SUPPLIED DATA:

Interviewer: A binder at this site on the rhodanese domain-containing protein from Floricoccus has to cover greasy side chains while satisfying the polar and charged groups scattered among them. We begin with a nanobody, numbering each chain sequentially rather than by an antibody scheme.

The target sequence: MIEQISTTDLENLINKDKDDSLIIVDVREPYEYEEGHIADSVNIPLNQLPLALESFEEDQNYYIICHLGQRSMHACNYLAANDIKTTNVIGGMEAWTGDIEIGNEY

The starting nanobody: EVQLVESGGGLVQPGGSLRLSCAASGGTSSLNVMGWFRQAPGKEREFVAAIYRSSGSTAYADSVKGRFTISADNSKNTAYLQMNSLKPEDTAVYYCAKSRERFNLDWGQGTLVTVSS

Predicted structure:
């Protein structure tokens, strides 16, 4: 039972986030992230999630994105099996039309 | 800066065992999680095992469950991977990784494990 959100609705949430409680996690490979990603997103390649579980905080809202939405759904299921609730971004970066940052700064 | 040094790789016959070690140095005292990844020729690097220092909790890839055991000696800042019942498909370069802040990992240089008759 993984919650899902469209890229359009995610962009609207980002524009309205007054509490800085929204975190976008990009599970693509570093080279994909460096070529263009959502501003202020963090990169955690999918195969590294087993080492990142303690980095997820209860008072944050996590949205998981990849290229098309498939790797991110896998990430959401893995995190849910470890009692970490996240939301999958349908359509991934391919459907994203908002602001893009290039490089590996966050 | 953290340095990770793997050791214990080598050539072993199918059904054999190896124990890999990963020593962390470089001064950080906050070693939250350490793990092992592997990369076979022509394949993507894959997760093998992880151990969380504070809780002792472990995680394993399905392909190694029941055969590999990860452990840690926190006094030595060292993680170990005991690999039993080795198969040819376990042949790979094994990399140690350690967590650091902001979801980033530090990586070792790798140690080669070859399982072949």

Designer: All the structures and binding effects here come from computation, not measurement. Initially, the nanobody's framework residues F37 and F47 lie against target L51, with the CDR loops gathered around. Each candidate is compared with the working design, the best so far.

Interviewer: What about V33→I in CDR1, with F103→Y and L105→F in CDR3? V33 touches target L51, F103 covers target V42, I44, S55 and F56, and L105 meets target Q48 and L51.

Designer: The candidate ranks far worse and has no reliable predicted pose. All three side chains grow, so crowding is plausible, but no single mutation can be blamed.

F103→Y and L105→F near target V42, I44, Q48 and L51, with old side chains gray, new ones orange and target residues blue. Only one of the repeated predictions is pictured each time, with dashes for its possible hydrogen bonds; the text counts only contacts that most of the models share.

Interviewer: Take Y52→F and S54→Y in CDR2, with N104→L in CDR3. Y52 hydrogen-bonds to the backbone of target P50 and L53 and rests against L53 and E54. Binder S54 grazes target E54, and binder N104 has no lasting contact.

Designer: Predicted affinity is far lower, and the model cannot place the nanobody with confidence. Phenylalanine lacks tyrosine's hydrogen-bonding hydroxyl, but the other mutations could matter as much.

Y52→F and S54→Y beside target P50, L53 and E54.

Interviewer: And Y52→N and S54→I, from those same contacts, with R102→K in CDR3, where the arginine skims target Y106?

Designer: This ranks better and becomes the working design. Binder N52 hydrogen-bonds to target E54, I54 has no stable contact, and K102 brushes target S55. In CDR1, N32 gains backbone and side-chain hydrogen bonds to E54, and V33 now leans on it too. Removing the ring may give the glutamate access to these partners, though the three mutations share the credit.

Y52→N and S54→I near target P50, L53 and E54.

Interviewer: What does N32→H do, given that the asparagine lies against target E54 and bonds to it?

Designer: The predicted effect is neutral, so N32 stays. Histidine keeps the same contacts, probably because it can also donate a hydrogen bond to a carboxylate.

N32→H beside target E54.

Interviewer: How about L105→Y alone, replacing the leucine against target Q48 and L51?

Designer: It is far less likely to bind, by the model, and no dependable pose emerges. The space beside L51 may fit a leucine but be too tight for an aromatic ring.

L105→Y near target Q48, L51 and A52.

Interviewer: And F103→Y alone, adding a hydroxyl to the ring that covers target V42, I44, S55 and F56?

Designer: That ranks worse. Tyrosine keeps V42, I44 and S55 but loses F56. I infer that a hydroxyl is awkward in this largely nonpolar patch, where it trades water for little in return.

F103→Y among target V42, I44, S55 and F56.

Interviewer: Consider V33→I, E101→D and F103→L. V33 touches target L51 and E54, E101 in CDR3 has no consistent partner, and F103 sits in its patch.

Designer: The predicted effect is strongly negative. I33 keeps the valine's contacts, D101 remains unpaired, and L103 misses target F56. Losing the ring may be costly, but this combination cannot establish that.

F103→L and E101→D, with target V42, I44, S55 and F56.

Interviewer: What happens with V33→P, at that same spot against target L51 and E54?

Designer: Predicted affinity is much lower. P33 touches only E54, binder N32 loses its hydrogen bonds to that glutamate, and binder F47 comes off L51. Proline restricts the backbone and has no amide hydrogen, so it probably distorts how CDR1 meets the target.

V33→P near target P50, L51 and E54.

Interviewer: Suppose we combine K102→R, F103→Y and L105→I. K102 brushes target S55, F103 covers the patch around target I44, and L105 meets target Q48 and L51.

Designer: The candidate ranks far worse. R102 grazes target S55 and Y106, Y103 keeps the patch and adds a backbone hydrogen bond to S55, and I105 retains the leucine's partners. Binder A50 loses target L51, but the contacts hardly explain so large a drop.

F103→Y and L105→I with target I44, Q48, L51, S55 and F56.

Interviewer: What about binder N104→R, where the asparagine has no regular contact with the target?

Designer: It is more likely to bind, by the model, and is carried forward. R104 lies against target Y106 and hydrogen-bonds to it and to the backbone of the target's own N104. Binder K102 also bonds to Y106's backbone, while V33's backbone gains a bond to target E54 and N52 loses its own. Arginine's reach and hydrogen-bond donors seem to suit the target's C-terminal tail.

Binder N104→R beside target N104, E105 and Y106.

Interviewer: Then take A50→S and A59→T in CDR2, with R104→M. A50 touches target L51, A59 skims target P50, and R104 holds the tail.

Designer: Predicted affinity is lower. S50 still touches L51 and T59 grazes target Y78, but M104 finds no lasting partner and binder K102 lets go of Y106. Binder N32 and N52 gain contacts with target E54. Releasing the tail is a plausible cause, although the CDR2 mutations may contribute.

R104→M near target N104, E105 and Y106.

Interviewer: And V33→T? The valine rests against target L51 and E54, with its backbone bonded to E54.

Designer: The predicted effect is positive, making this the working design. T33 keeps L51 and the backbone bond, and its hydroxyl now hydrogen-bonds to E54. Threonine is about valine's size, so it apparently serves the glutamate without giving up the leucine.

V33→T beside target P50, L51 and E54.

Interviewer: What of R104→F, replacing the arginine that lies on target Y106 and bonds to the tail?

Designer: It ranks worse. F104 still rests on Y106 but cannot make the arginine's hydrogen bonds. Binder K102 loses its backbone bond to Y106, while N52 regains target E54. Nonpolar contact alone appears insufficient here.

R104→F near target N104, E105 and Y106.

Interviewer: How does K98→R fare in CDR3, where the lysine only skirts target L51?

* * *

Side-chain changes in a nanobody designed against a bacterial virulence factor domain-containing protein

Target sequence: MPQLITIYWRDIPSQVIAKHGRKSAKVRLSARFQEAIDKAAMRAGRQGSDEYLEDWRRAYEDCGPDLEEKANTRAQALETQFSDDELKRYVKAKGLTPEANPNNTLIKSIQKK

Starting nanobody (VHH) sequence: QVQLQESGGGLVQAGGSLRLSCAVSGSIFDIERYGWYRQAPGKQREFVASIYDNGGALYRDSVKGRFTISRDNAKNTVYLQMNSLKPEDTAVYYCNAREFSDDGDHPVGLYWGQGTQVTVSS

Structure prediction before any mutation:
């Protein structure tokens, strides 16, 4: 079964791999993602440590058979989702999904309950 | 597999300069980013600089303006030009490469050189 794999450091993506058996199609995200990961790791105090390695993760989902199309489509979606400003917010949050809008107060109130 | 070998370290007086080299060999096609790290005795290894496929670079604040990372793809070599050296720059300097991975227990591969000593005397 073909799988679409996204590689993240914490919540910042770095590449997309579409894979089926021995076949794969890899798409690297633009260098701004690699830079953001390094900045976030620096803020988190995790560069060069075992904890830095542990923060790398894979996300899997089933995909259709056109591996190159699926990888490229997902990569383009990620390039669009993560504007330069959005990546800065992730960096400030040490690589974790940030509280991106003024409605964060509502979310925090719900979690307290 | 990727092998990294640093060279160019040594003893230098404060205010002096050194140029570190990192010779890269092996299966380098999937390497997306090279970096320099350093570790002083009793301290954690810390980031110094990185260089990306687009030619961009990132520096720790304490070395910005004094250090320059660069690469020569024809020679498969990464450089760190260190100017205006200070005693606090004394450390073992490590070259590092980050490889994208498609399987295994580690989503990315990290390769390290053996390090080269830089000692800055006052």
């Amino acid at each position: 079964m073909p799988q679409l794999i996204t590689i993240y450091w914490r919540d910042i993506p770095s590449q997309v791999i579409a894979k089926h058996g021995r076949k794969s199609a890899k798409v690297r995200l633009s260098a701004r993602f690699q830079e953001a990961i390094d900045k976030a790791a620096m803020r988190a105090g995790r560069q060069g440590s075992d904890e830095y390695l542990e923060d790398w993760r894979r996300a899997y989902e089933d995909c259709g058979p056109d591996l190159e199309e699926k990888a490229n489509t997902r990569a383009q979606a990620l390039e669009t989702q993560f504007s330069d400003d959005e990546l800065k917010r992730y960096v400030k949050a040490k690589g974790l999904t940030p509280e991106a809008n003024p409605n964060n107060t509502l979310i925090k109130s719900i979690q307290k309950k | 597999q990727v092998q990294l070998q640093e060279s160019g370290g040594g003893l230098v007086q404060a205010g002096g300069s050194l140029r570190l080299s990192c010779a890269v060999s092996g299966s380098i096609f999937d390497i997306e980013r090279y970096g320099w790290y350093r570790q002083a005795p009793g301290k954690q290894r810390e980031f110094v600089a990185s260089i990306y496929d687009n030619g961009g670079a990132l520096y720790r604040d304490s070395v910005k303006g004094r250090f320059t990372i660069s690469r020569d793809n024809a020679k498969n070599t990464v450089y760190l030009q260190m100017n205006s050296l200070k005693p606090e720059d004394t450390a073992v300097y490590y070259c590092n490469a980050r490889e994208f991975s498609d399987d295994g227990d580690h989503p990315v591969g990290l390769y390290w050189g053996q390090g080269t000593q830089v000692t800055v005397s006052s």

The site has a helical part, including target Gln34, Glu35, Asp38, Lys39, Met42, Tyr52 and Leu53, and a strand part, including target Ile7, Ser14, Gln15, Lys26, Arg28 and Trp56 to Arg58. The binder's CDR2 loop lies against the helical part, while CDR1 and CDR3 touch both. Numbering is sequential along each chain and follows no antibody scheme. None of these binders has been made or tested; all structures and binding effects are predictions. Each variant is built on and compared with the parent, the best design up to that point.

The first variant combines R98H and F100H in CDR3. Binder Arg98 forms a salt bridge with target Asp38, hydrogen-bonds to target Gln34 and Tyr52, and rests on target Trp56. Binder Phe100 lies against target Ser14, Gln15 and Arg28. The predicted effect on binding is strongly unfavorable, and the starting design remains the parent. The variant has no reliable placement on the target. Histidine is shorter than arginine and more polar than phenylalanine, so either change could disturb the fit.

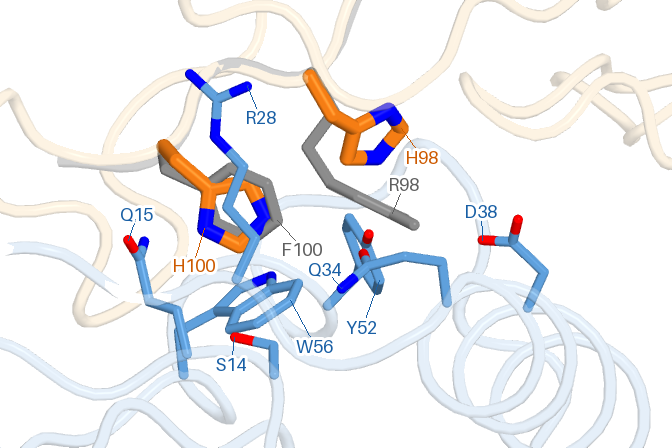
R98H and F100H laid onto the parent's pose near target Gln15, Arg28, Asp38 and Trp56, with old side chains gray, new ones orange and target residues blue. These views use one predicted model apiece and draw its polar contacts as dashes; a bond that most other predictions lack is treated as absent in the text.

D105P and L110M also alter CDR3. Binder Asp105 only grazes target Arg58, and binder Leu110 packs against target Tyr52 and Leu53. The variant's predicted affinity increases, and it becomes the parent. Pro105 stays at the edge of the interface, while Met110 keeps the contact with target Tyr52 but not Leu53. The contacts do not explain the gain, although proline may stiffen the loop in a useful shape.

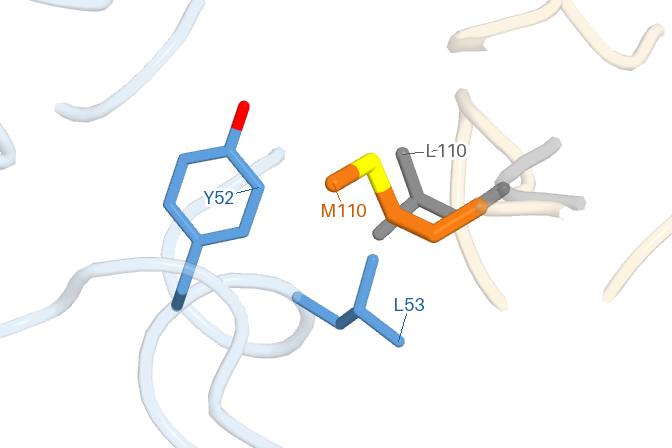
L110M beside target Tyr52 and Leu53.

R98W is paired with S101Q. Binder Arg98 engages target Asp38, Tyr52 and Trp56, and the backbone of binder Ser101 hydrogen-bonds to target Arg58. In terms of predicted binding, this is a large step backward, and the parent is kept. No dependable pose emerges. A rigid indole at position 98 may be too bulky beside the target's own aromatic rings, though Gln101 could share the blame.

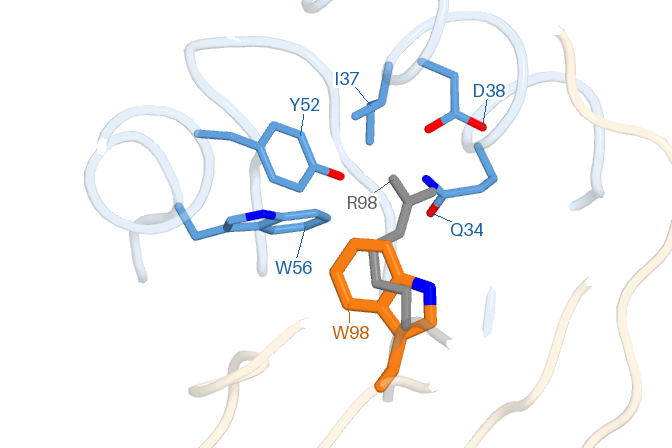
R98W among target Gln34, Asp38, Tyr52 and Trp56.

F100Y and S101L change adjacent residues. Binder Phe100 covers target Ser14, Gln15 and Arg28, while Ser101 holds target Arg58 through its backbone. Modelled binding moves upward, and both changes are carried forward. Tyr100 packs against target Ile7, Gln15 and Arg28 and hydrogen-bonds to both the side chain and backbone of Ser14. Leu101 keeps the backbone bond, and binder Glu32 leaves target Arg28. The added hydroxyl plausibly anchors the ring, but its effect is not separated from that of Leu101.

TASK TO CARRY OUT: Copy from the entries above each line in which the string "emerges" can be found.

SOLVED EXERCISE:
Designer: It is far less likely to bind, by the model, and no dependable pose emerges. The space beside L51 may fit a leucine but be too tight for an aromatic ring.
R98W is paired with S101Q. Binder Arg98 engages target Asp38, Tyr52 and Trp56, and the backbone of binder Ser101 hydrogen-bonds to target Arg58. In terms of predicted binding, this is a large step backward, and the parent is kept. No dependable pose emerges. A rigid indole at position 98 may be too bulky beside the target's own aromatic rings, though Gln101 could share the blame.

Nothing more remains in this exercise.